Modern Ireland has a rental crisis rather than a house-price problem, according to new figures from the EU’s statistics agency.
ents in Ireland have risen at about twice the rate of house prices over the last decade, the figures from Eurostat show.
Irish rental costs have increased by 66pc from 2010 until the second quarter of this year, the third-highest rise in the EU and more than four times the EU average.
Only Estonia and Lithuania saw higher rent rises, while the EU average rise was 16pc. Most EU/IMF bailout countries have seen rents either fall or rise only slightly since they asked for financial assistance more than a decade ago.
Ireland and Portugal were the only two countries to see significant rises in rents since 2010, although rents in Portugal rose at less than half the rate in Ireland.

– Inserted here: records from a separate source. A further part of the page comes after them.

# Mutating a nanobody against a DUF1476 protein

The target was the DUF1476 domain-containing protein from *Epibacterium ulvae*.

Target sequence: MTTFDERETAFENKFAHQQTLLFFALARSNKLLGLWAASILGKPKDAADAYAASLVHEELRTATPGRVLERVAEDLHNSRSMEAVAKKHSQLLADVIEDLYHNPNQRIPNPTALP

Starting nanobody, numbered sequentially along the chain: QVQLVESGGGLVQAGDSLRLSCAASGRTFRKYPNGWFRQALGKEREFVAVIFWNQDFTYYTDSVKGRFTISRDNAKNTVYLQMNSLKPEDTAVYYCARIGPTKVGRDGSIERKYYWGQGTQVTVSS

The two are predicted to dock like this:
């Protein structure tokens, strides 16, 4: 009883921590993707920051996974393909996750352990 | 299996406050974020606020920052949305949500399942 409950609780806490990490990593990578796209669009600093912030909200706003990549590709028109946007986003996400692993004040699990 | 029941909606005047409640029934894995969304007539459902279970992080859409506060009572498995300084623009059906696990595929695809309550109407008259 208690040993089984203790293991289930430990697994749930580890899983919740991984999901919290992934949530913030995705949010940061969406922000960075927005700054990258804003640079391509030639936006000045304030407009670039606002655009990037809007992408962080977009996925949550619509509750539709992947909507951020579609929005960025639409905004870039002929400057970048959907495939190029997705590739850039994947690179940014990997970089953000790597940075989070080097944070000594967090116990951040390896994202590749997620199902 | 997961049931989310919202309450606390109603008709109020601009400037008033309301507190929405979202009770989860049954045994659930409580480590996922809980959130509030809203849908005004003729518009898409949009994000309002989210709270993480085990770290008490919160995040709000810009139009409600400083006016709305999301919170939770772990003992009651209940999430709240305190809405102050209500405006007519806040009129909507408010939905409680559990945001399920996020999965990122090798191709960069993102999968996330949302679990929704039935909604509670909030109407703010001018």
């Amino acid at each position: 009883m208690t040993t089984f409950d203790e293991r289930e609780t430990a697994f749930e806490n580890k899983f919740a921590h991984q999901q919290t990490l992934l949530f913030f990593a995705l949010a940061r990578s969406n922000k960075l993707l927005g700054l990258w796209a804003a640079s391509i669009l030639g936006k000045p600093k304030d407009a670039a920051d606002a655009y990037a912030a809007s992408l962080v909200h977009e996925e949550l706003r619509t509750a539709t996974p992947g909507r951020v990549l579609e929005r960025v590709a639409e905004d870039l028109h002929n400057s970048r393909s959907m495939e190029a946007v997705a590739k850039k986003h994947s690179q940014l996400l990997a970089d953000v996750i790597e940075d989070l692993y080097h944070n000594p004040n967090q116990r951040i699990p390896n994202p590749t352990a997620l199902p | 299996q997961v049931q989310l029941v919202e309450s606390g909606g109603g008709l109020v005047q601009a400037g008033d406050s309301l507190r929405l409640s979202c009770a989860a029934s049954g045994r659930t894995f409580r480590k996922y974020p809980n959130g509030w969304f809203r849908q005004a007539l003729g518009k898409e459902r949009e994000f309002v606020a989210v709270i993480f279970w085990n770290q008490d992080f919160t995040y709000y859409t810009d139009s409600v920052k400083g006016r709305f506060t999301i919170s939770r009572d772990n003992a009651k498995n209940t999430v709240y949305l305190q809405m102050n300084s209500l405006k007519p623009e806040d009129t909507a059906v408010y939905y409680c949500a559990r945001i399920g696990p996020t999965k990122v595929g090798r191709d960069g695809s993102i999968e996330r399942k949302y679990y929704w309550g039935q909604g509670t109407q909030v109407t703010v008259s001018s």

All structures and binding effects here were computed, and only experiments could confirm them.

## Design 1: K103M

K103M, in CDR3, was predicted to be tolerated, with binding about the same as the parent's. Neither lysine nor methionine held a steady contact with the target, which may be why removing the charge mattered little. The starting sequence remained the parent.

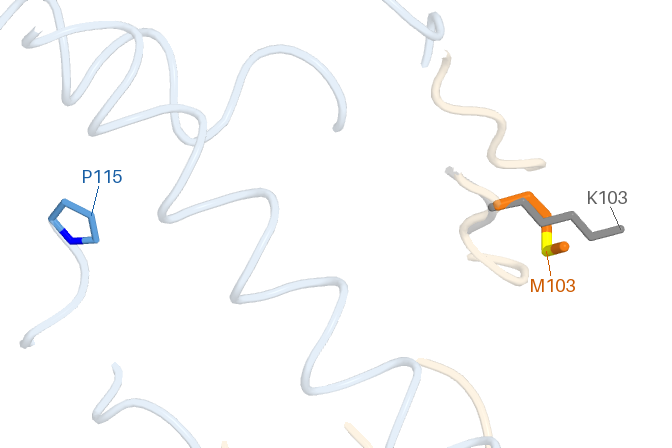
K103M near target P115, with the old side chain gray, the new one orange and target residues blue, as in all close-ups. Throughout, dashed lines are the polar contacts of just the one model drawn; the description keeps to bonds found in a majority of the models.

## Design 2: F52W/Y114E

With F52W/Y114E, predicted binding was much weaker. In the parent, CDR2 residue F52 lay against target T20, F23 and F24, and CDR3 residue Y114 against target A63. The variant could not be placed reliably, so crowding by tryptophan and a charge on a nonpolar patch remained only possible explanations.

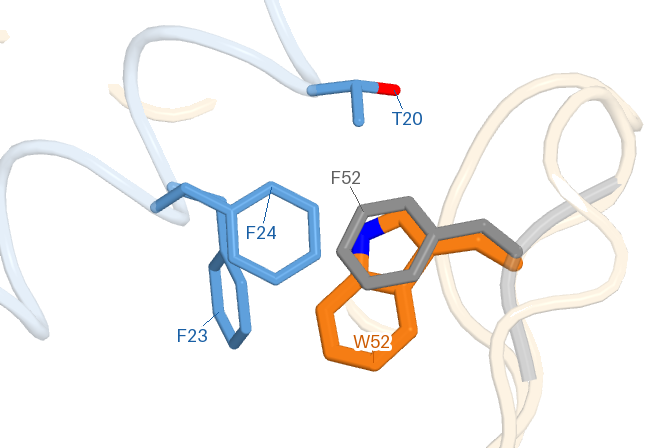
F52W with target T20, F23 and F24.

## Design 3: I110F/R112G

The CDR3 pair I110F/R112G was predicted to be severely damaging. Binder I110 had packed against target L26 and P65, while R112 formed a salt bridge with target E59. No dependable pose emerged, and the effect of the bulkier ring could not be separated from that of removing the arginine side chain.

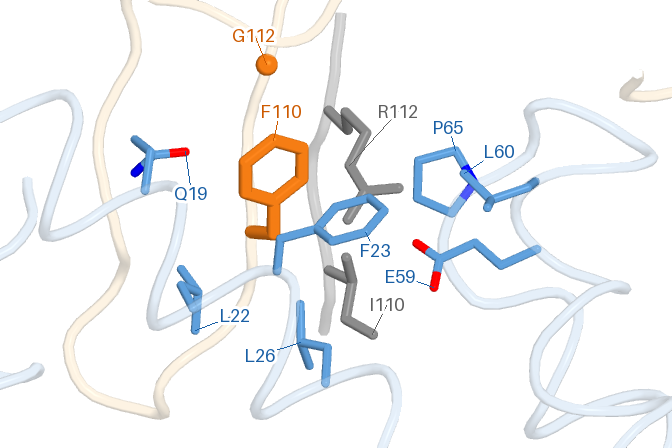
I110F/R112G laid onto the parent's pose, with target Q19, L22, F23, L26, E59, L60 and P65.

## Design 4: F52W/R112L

Fellow bailout countries Greece and Cyprus saw rental costs fall 25pc and 3pc, respectively, while Spain, which got a bank-only bailout, saw a slight increase in rents over the decade of less than 5pc.
Rents nationally rose by 7pc in the April to June period, according to the Residential Tenancies Board (RTB), despite a cap of 4pc for pressure zones that was in place at the time. The cap was recalculated in July to keep pace with inflation.
The interim director of the RTB, Padraig McGoldrick, said it pointed to an “unacceptable level of non-compliance by landlords”.
House prices in Ireland have also risen since 2010, at just under the EU average of 34pc.
Prices continued to fall after the previous financial crisis, reaching a plateau in 2012-13 before starting to rise again.
Since 2010, house prices have more than doubled in Estonia, Luxembourg and Hungary, but they fell in Spain, Cyprus, Italy and Greece, all of which (bar Italy) were in a bailout programme after the 2008 crisis. ESRI research professor Kieran McQuinn said yesterday that the Government’s shared equity scheme for first-time buyers could add to the cost of housing.